Because of this system, the group shies away from volatile stocks that require daily monitoring. “Mainly because we’re in it for the long haul; we don’t make snap judgments,” said Malavese.
They made one exception this year, however, for Aluminum China, a stock on which the group doubled its money in a short period of time, and to which they credit much of that 13% rate of return. “It was like, ‘Oh my God.’ It was too good,” said Malavase. “We were sending each other e-mails, and we were all on our cell phones, asking ‘What’s it doing now?’”
After a buy-in fee, each member pays monthly dues of $35 and owns a stake in the group portfolio. John Deer has been one of the group’s best performing stocks, while the stock in which they own the most shares is General Electric.
Ten Stars do buy the occasional “sexy stock”—Krispy Kreme Donuts is a recent example—although the group avoids investing in tobacco and fast food. It’s more because those stocks are reliable, and not because the group bases its investments on its idealism. “We’re not moral at all,” said former salon owner and Realtor Carol Miller. “We invest purely on scientific gains.”
That’s not entirely true. The group rejected purchasing Wal-Mart stock, because the women didn’t approve of the company’s culture. Real-life experience factors into their purchasing as well, with each member of the group valued for her unique opinion.
“Almost all these women own their own companies or are somehow involved in the community,” said Westbrook. “They’re really pretty savvy women in their own individual fields, even if they’re housewives, and the group benefits from that exchange of knowledge and personalities.” For example, When Caroline Sallee Reilly, owner of ACKtivities event planners, became a new mom, she encouraged the group to purchase stock in Kimberly-Clark, which owns Huggies diapers.

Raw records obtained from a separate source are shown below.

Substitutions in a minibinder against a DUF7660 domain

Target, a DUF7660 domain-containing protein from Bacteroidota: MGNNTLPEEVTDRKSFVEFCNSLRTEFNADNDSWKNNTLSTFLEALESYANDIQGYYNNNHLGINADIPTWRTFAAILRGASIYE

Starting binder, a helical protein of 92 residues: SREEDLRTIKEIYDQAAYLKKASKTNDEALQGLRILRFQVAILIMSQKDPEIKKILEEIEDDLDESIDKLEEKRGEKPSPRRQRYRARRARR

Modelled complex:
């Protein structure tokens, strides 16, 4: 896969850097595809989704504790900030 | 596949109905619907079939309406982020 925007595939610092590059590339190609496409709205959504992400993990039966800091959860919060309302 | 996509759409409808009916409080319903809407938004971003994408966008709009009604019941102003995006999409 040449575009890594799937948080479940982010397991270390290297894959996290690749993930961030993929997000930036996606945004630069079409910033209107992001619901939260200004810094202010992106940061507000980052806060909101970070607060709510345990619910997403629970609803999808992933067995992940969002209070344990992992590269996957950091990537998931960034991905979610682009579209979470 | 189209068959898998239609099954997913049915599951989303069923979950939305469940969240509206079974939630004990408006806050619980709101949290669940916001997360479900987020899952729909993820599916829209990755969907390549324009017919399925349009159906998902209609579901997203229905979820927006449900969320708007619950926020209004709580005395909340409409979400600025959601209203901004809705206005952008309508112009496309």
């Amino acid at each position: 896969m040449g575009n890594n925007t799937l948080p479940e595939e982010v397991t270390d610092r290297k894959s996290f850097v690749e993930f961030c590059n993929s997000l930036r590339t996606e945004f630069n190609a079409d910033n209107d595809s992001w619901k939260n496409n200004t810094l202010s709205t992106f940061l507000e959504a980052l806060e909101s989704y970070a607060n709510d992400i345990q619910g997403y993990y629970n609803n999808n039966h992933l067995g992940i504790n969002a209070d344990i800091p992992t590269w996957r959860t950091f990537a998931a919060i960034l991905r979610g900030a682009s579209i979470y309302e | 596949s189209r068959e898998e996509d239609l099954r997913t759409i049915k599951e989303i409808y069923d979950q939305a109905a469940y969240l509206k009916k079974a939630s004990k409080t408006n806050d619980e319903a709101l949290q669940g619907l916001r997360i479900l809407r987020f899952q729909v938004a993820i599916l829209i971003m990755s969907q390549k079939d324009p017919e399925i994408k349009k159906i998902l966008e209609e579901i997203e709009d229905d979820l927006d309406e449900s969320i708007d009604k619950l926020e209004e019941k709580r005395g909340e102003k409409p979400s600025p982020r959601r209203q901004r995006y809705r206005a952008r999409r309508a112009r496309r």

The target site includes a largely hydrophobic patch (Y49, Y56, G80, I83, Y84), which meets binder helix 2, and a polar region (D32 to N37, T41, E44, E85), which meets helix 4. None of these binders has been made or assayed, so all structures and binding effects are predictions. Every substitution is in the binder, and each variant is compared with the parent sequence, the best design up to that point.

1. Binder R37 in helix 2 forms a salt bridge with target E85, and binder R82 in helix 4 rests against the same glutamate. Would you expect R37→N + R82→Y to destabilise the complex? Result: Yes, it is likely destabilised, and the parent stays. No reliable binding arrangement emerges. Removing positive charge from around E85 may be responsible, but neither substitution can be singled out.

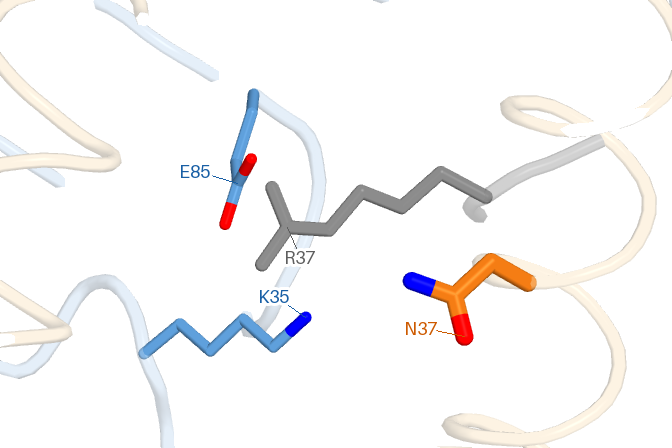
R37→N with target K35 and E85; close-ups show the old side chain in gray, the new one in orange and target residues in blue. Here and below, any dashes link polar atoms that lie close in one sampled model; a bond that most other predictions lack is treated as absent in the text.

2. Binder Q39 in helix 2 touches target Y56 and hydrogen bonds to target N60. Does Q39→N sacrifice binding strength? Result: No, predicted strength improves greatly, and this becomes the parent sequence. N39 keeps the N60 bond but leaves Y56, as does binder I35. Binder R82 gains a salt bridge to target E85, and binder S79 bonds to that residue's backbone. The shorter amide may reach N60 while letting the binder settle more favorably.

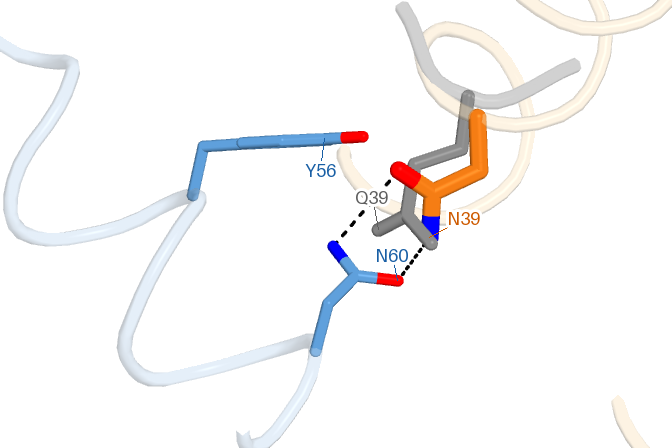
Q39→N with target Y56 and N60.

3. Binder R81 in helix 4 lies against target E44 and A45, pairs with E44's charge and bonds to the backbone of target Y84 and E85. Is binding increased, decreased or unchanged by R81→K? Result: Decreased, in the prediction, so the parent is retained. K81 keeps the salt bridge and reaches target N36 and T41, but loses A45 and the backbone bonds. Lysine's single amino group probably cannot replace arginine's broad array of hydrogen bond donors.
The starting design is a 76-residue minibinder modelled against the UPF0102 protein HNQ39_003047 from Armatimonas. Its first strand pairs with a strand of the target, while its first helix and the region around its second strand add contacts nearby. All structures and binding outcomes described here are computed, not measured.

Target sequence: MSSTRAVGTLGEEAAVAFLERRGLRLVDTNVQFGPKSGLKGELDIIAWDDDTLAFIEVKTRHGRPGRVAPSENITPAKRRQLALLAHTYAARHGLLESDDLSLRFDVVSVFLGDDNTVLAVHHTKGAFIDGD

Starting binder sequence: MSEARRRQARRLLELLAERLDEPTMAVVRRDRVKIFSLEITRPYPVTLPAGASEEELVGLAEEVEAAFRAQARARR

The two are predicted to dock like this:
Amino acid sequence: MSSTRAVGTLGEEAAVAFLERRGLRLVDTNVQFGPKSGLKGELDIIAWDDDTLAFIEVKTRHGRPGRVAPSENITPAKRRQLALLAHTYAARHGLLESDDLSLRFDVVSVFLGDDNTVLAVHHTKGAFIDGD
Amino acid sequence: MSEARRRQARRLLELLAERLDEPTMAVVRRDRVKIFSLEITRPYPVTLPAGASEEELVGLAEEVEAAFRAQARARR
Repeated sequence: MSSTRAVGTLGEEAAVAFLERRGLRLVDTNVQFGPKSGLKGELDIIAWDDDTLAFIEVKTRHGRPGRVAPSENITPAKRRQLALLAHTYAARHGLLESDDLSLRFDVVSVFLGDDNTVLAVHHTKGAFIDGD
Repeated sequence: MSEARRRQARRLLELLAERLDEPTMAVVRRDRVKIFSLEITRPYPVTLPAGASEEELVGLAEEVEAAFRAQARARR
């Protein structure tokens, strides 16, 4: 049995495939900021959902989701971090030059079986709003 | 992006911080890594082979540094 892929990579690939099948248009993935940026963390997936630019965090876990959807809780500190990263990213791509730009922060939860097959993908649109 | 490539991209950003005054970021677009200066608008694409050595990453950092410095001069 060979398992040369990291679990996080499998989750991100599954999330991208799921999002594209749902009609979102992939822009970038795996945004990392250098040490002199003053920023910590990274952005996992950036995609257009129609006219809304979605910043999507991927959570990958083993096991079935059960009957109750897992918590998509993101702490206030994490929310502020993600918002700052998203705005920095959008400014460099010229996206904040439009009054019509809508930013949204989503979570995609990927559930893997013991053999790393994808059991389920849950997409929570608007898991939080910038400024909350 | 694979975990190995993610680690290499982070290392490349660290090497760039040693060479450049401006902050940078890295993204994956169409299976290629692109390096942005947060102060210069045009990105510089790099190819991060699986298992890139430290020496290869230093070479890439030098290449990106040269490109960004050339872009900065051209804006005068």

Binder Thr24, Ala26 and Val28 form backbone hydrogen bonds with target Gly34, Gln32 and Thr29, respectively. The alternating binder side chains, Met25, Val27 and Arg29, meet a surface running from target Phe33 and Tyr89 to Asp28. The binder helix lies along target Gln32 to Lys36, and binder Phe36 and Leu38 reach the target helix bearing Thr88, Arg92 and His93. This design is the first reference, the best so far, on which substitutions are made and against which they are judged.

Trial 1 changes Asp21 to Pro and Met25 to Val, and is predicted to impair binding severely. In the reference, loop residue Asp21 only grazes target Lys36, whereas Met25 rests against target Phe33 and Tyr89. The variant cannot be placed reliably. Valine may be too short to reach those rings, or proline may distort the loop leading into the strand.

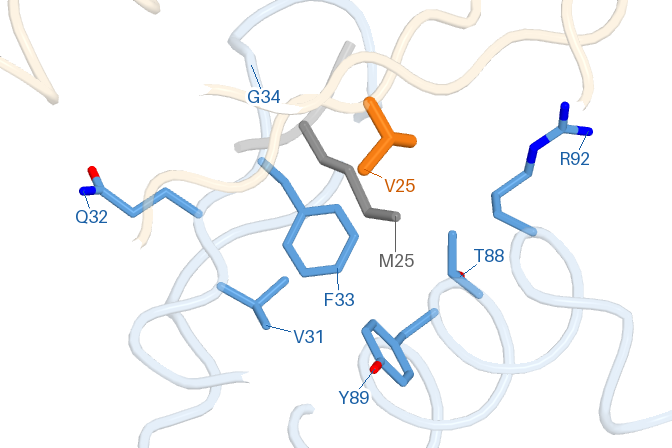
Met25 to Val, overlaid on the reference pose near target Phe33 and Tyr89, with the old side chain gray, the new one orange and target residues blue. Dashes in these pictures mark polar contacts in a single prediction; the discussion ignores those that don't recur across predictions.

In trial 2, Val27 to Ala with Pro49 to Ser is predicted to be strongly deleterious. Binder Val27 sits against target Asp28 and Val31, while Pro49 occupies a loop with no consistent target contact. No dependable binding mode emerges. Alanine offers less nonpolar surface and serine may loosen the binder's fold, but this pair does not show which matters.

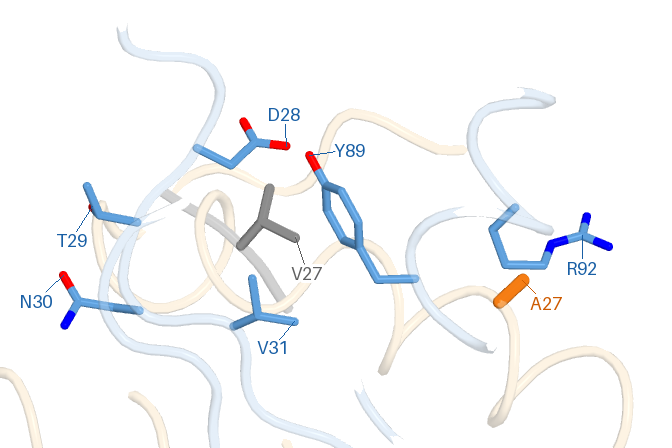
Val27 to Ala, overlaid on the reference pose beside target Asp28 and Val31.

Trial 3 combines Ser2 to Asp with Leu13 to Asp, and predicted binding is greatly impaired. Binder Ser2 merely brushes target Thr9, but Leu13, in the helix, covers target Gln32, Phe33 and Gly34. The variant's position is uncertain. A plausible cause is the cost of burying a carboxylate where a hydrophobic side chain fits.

The whole point of the club is to merge the known with the unknown and to learn through and with one another. “It’s not like being a student in a classroom, where you’re afraid to ask questions out of fear of looking dumb,” said Sheila O’Brien Egan, owner of Swain’s Travel Agency.
“I never watched the stock market. In the beginning, I couldn’t even get on the computer,” recalled Miller. “I’ve learned a lot.” Malavase said the group’s members have grown together at a pretty uniform pace. Now, they’re up for just about anything, except mutual funds. “Why would we be?” Malavese said. “We are a mutual fund.” As for the Dow Jones Industrial Average, when asked during an impromptu phone call if she knew what it was, Sallee Reilly responded without missing a beat, “About 3,000. No, wait, that’s the NASDAQ. The Dow is at around 13,500.”